▸ Data for review:
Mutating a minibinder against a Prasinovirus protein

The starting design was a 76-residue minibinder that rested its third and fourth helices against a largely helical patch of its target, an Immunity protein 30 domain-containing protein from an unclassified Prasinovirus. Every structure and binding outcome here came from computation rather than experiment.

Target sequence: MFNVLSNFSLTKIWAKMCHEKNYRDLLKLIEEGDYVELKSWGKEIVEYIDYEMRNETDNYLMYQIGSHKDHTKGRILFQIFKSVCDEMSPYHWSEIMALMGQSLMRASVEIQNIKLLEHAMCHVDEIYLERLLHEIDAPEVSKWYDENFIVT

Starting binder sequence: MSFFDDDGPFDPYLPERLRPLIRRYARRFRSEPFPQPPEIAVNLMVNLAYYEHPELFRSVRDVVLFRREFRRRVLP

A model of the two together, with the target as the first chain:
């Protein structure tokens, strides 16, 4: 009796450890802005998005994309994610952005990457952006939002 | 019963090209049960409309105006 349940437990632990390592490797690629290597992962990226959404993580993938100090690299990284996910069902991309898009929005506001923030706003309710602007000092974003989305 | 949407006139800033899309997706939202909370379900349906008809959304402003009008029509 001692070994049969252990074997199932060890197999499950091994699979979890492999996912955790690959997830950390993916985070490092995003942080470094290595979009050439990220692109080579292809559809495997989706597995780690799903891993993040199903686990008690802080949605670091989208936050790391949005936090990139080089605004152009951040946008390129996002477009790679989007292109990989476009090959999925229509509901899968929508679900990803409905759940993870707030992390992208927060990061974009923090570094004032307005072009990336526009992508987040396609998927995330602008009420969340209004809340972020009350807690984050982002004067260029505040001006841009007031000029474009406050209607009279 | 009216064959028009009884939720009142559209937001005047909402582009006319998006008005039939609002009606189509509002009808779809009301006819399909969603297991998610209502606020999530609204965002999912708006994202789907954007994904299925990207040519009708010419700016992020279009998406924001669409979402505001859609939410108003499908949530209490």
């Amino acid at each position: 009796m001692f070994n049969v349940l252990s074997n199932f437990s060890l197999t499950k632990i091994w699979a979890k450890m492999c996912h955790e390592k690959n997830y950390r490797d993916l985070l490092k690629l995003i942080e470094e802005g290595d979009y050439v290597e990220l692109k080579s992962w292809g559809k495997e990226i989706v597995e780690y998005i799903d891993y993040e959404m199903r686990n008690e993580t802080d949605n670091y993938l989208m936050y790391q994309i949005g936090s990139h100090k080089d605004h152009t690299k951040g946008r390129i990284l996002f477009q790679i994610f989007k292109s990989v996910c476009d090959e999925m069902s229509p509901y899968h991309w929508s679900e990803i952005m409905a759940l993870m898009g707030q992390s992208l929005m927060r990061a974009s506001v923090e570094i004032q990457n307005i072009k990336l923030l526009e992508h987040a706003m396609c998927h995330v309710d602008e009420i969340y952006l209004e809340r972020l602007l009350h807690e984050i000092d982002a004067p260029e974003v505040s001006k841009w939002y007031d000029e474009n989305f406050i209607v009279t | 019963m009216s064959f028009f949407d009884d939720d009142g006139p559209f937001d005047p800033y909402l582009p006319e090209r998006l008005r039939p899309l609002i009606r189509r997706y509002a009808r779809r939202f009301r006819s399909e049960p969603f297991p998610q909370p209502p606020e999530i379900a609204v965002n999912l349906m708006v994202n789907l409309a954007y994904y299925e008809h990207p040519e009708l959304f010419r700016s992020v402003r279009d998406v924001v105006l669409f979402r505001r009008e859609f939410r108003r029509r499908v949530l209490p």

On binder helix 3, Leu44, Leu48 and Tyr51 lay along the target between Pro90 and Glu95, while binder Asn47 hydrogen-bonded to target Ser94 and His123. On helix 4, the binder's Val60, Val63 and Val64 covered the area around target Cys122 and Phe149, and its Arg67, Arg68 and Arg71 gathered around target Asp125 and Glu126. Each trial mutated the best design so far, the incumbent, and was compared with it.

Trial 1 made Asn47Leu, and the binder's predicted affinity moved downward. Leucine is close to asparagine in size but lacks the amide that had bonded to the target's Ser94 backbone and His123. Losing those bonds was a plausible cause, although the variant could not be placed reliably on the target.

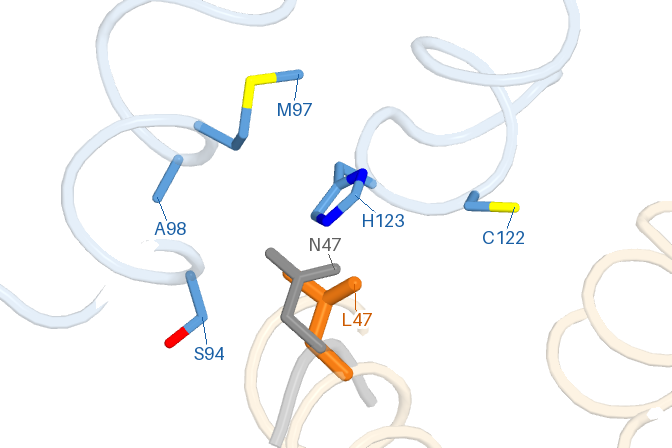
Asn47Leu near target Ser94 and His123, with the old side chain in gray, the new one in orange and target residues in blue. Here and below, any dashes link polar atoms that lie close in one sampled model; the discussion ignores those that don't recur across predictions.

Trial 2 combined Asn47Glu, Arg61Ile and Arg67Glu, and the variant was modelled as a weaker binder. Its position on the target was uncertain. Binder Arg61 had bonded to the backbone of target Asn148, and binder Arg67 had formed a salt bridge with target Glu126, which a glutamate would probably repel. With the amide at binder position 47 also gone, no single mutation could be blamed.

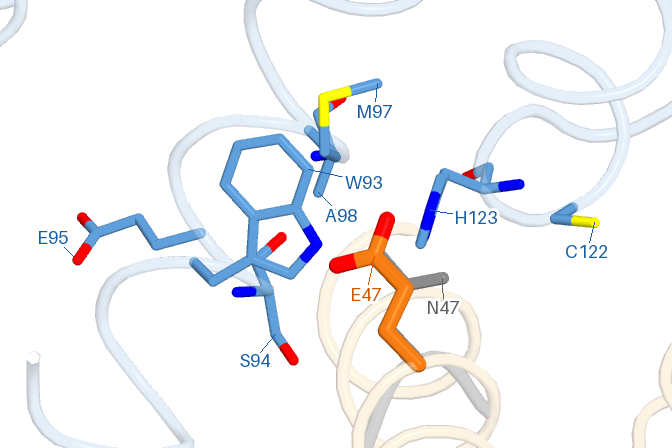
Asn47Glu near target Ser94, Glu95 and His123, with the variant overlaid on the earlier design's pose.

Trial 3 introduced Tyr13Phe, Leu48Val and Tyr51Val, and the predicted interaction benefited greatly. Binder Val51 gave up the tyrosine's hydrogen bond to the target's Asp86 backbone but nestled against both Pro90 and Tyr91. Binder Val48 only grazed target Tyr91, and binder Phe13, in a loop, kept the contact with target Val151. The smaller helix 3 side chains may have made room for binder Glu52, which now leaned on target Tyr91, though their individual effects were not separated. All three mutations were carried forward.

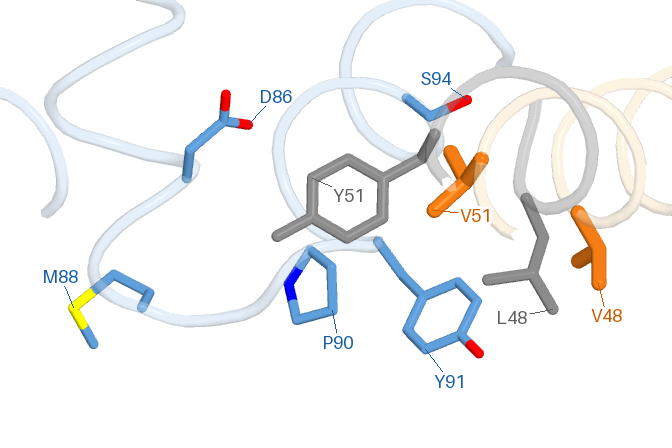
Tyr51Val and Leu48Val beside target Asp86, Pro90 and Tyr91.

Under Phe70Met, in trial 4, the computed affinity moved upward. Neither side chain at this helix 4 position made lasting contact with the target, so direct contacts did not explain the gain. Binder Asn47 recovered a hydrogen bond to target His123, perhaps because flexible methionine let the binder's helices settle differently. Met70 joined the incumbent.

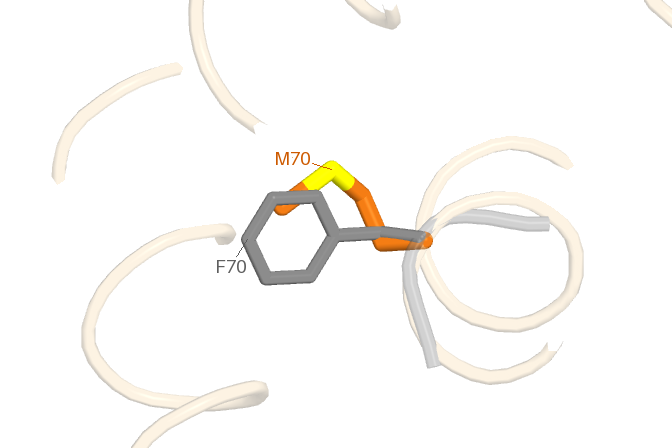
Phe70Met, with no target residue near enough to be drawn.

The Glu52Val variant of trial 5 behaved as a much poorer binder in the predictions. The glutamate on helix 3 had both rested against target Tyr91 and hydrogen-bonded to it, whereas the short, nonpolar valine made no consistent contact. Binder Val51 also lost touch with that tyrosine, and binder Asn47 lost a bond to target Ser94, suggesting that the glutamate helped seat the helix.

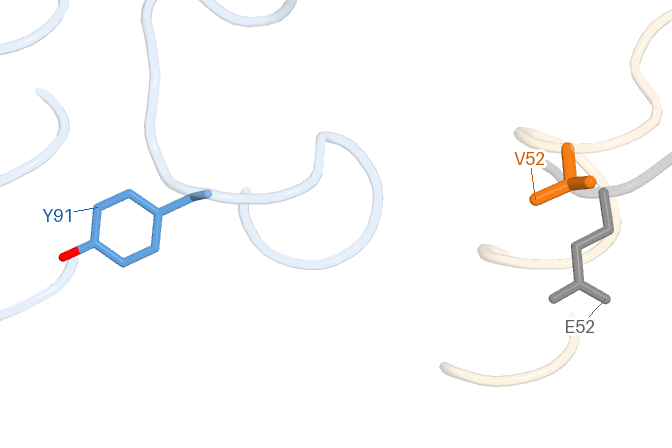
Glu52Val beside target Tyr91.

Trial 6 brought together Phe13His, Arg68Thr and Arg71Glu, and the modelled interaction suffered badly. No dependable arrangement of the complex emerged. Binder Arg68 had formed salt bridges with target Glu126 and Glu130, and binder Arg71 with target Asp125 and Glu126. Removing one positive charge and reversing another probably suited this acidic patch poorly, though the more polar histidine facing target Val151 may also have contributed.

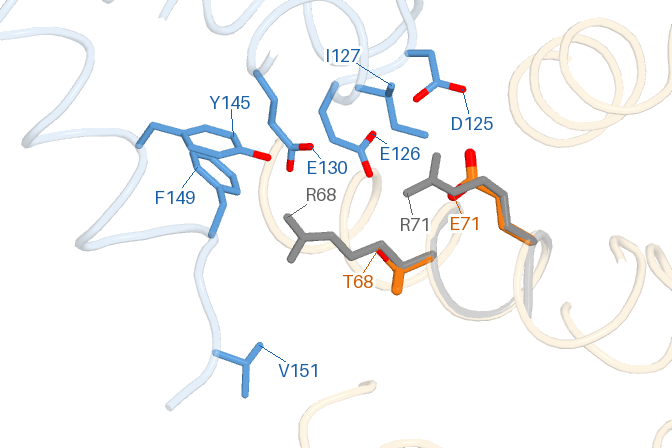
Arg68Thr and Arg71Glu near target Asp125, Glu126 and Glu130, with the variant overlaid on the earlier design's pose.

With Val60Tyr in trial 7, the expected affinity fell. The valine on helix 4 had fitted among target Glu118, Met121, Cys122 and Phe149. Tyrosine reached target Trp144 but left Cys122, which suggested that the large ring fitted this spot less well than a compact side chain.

▸ Required work:
How many of the lines above include the string "hydrogen"? Only the number should be written.

▸ Task result:
4